The Consistory led by PP and Ciudadanos has had to approve its first budget adjustment plan – as the Treasury forced the Manuela Carmena corporation to do, who came to intervene the accounts generating an unprecedented crisis in the municipal government – after verifying a breach of the spending rule in 254.3 million euros. The document marks the path to return to stability but it will not be until the budgets for 2021 are known when it will be possible to specify what cuts the municipal government of José Luis Martínez-Almeida makes.
The plan has gone ahead with the favorable votes of PP, Ciudadanos and Vox. More Madrid and the PSOE have rejected the document due to the forecast of lower taxes. Councilor Jorge García Castaño (Más Madrid) lamented that the tax cut “will aggravate the fall in income that has occurred.” “It seems that the aid from the central government is financing the tax cuts of the regional and municipal government,” added García Castaño, very critical, like the PSOE, with the “linear declines” without addressing other criteria such as income or property . “We are not going to be accomplices of their tax cuts to those who have more. Never, but now less,” snapped the socialist mayor Enma López.

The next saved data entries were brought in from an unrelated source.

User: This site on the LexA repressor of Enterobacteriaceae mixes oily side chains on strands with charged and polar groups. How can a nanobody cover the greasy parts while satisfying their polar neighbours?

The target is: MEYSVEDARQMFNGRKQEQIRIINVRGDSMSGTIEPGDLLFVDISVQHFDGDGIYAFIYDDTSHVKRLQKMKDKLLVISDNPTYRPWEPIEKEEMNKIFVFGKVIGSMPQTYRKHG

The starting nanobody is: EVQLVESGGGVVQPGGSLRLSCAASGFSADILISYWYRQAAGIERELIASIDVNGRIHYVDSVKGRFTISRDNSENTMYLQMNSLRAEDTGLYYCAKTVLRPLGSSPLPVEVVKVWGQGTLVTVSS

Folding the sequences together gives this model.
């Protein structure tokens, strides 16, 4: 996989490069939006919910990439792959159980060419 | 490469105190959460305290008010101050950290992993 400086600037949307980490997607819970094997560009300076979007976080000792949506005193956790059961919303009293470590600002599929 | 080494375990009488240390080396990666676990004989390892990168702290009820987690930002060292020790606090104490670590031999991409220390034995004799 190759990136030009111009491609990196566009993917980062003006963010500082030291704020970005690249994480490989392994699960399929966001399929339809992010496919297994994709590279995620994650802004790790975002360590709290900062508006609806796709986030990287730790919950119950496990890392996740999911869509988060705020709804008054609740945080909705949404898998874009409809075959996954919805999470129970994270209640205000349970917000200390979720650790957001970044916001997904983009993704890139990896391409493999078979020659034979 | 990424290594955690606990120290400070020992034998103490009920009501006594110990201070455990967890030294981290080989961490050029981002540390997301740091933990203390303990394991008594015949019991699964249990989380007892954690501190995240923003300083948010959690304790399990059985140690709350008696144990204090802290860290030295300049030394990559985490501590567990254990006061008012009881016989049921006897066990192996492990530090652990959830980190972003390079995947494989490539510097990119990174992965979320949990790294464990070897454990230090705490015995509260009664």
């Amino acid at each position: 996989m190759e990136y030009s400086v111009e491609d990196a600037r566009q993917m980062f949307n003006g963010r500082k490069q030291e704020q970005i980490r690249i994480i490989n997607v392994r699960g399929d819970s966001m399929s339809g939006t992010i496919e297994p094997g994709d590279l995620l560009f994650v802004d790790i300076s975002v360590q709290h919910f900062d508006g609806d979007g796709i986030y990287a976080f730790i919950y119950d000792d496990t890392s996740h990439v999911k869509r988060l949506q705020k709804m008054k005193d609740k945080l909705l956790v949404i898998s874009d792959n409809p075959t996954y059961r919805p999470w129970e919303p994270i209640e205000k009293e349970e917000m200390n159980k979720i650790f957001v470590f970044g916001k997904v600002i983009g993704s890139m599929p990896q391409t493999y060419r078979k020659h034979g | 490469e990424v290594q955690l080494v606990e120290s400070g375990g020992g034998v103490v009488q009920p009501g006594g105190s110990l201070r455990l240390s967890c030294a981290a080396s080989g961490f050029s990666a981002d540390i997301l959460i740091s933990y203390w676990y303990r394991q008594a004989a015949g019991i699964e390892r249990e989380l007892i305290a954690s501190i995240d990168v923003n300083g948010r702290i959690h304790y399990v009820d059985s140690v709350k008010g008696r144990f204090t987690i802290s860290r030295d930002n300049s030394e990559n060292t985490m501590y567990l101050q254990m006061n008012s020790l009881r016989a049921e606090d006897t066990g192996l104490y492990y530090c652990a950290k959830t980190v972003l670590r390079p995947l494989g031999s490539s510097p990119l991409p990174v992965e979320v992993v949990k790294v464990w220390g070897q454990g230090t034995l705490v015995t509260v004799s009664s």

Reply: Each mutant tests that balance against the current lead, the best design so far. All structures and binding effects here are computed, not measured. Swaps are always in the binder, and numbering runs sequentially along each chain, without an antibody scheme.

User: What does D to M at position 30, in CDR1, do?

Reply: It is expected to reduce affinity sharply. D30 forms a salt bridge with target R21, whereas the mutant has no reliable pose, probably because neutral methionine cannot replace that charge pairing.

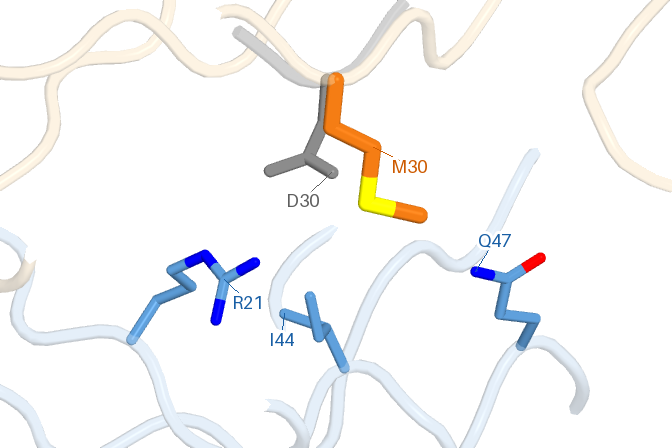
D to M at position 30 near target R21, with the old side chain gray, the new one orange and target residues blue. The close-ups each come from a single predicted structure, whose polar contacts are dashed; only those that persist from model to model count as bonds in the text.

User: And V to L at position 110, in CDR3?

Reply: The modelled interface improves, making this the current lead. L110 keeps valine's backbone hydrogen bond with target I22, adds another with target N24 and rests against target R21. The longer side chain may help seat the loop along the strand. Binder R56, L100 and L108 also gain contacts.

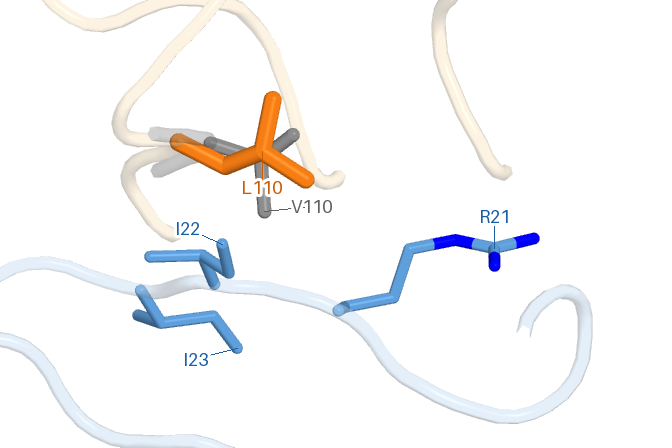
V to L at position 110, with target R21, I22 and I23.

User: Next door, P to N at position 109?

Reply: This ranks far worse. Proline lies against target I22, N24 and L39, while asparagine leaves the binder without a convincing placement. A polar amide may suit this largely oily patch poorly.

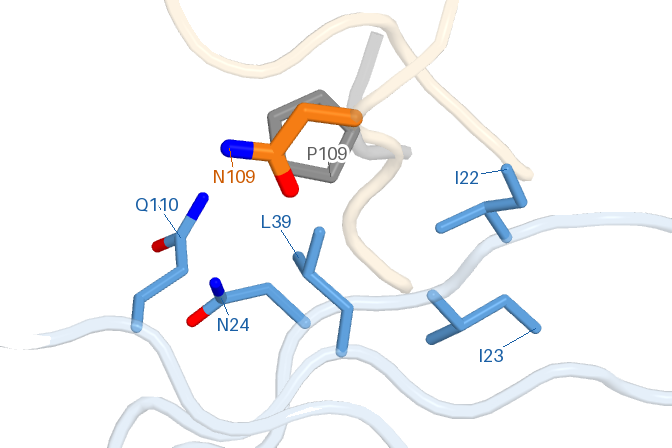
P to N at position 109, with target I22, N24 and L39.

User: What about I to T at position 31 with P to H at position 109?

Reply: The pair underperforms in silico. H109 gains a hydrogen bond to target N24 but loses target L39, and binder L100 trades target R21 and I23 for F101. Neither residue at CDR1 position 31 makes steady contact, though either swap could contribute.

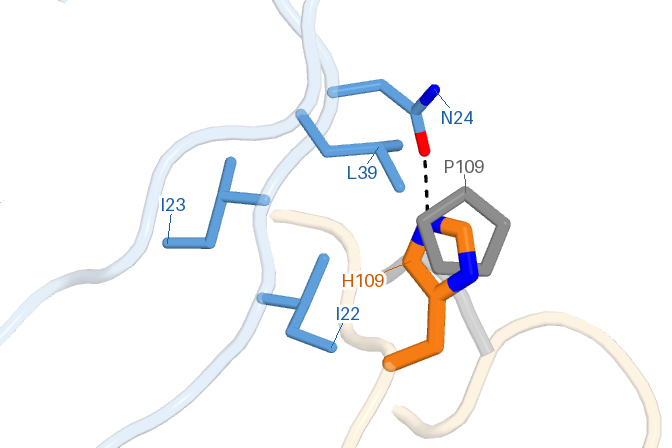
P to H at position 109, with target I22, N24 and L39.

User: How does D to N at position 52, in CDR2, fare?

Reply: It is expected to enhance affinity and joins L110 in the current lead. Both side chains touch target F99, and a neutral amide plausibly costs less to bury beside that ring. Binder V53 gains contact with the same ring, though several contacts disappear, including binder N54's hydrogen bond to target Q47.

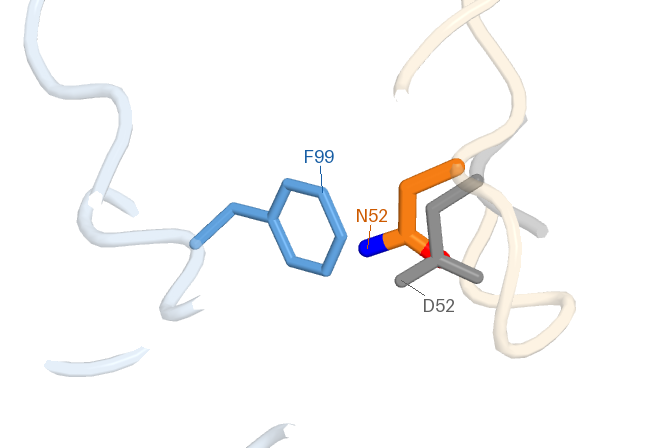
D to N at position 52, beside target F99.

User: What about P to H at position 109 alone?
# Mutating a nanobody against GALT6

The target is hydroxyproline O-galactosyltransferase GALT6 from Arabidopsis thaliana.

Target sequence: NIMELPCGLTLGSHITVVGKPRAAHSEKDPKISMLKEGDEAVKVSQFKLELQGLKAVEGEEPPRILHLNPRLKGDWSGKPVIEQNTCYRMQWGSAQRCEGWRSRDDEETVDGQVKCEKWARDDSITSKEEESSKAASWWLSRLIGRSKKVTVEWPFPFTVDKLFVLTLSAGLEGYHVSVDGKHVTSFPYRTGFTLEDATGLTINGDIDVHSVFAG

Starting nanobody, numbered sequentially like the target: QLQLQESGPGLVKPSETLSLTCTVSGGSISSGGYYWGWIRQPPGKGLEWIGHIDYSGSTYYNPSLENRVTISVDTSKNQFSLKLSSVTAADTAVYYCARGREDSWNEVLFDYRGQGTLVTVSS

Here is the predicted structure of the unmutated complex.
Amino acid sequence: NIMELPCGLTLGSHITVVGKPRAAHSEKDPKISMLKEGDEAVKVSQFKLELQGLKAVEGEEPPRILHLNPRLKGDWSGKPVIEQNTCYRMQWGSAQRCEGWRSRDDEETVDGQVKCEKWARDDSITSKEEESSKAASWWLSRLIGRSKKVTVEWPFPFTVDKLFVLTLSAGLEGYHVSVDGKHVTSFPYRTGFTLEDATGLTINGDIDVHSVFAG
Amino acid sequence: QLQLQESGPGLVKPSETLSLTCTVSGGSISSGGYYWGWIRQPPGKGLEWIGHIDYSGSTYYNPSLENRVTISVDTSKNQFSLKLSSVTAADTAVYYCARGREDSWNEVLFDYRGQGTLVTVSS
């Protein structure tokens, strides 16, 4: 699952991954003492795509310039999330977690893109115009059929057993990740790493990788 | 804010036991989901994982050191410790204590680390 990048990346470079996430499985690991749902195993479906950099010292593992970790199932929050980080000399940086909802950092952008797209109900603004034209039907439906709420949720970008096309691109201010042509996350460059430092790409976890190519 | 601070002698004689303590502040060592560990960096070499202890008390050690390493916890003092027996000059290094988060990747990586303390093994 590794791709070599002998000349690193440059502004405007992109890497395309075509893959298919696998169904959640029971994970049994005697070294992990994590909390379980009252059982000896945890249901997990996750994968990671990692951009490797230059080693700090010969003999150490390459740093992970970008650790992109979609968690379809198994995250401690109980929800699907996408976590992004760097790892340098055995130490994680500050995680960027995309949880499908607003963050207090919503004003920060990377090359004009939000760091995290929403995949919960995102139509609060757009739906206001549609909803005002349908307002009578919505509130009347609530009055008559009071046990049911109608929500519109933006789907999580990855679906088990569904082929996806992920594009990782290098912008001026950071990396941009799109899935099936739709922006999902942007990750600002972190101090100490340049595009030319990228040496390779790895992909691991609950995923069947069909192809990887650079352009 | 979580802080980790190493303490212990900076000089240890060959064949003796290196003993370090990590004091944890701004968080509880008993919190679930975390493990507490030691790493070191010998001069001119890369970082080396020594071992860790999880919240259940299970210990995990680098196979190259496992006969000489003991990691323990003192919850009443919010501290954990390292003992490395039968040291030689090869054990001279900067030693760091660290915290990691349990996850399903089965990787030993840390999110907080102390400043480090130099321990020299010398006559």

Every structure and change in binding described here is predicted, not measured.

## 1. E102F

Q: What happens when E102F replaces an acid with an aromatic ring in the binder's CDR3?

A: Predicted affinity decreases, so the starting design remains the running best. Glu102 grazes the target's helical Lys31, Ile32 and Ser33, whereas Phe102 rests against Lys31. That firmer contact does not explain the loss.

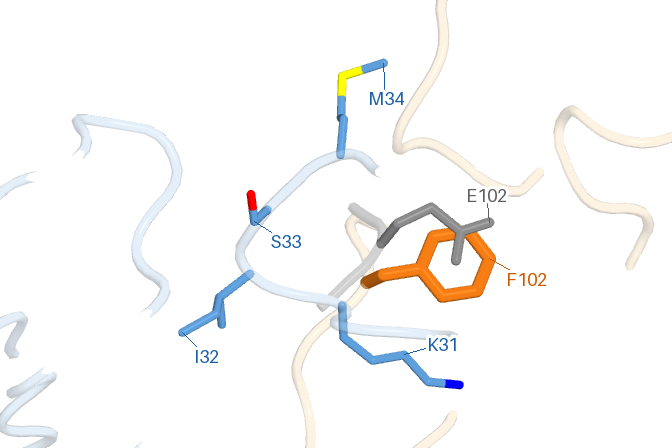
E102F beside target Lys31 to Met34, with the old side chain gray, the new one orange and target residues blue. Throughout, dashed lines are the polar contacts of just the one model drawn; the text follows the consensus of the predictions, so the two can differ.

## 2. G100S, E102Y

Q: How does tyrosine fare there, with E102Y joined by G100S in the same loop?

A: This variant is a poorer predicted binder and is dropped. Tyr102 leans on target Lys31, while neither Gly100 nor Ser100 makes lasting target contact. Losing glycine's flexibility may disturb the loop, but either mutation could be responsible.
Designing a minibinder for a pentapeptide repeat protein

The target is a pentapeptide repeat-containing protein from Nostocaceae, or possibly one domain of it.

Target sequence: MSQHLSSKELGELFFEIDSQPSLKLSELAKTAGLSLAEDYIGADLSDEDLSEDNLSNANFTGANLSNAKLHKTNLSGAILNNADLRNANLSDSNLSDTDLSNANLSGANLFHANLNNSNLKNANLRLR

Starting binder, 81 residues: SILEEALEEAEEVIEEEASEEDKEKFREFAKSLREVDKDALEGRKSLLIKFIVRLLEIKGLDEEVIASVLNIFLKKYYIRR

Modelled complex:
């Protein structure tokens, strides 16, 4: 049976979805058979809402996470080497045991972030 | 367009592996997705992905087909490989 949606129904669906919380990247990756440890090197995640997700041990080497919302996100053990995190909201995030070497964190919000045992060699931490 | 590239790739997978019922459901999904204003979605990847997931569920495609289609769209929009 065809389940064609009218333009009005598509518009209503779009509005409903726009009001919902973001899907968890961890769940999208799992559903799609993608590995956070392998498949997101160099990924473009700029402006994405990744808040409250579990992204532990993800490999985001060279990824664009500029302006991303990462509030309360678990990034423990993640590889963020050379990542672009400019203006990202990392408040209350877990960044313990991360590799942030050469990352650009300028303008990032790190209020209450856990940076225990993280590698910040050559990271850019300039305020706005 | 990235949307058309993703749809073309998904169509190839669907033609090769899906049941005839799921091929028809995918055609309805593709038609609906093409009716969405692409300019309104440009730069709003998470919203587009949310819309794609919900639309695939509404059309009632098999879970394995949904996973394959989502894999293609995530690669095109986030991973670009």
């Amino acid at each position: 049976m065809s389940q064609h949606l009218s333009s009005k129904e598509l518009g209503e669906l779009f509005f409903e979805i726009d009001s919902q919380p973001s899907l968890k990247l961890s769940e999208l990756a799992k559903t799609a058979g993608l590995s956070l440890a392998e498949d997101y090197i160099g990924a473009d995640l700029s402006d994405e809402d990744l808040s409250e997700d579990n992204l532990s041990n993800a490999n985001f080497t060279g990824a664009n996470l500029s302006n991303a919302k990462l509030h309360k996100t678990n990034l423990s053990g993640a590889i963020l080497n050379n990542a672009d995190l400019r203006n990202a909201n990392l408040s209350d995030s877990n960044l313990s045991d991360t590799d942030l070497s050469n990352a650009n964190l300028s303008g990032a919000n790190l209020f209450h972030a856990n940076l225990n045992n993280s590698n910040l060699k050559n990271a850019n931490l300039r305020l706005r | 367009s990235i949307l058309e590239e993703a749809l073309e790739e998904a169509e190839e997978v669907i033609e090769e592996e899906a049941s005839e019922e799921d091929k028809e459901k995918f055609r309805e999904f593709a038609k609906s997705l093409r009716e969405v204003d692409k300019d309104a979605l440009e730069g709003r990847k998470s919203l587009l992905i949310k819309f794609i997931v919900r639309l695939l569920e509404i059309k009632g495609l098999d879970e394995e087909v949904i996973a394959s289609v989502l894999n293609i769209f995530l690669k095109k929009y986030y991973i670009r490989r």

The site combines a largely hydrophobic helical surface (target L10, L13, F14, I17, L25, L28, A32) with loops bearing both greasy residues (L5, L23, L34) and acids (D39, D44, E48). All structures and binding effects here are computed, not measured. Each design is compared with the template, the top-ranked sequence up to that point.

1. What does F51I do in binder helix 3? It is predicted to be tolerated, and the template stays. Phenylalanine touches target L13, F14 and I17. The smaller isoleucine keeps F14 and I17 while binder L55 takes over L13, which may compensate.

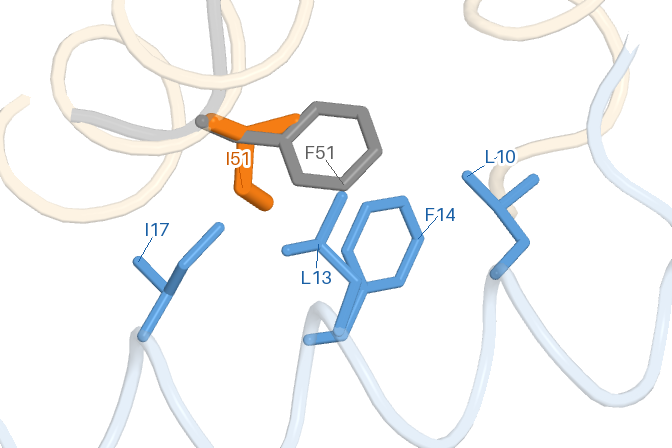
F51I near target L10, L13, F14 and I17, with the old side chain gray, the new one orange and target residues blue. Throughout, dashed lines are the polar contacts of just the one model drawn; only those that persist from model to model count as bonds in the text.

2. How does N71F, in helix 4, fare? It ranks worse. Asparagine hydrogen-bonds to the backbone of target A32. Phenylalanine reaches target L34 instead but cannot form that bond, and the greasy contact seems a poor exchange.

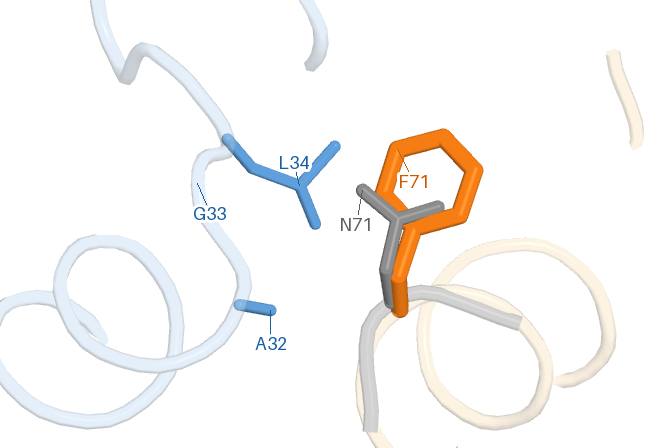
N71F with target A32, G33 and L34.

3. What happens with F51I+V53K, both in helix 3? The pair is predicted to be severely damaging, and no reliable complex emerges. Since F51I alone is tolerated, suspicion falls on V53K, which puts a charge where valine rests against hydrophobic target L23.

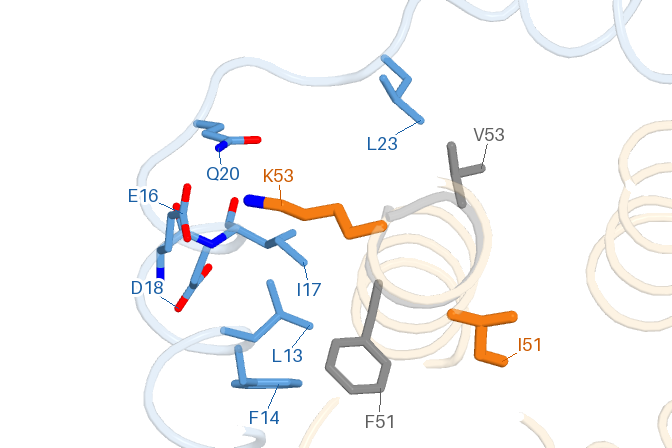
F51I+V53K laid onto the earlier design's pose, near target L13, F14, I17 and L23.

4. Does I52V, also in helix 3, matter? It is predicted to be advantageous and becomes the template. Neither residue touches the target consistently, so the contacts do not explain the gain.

In the same session, the Plenary also approved the 2019 Consistory General Account, which reveals a remainder in 2019 in local accounts of 1,263 million euros. This account reflects the management of the Government of Carmena, in the first semester, and of Martínez-Almeida, during the second. “It reveals that the management in 2019 has been good,” said the delegate of the Treasury, who added that “the balance sheet shows a net worth of 26,696 million, 3.5 percent more than in 2018.”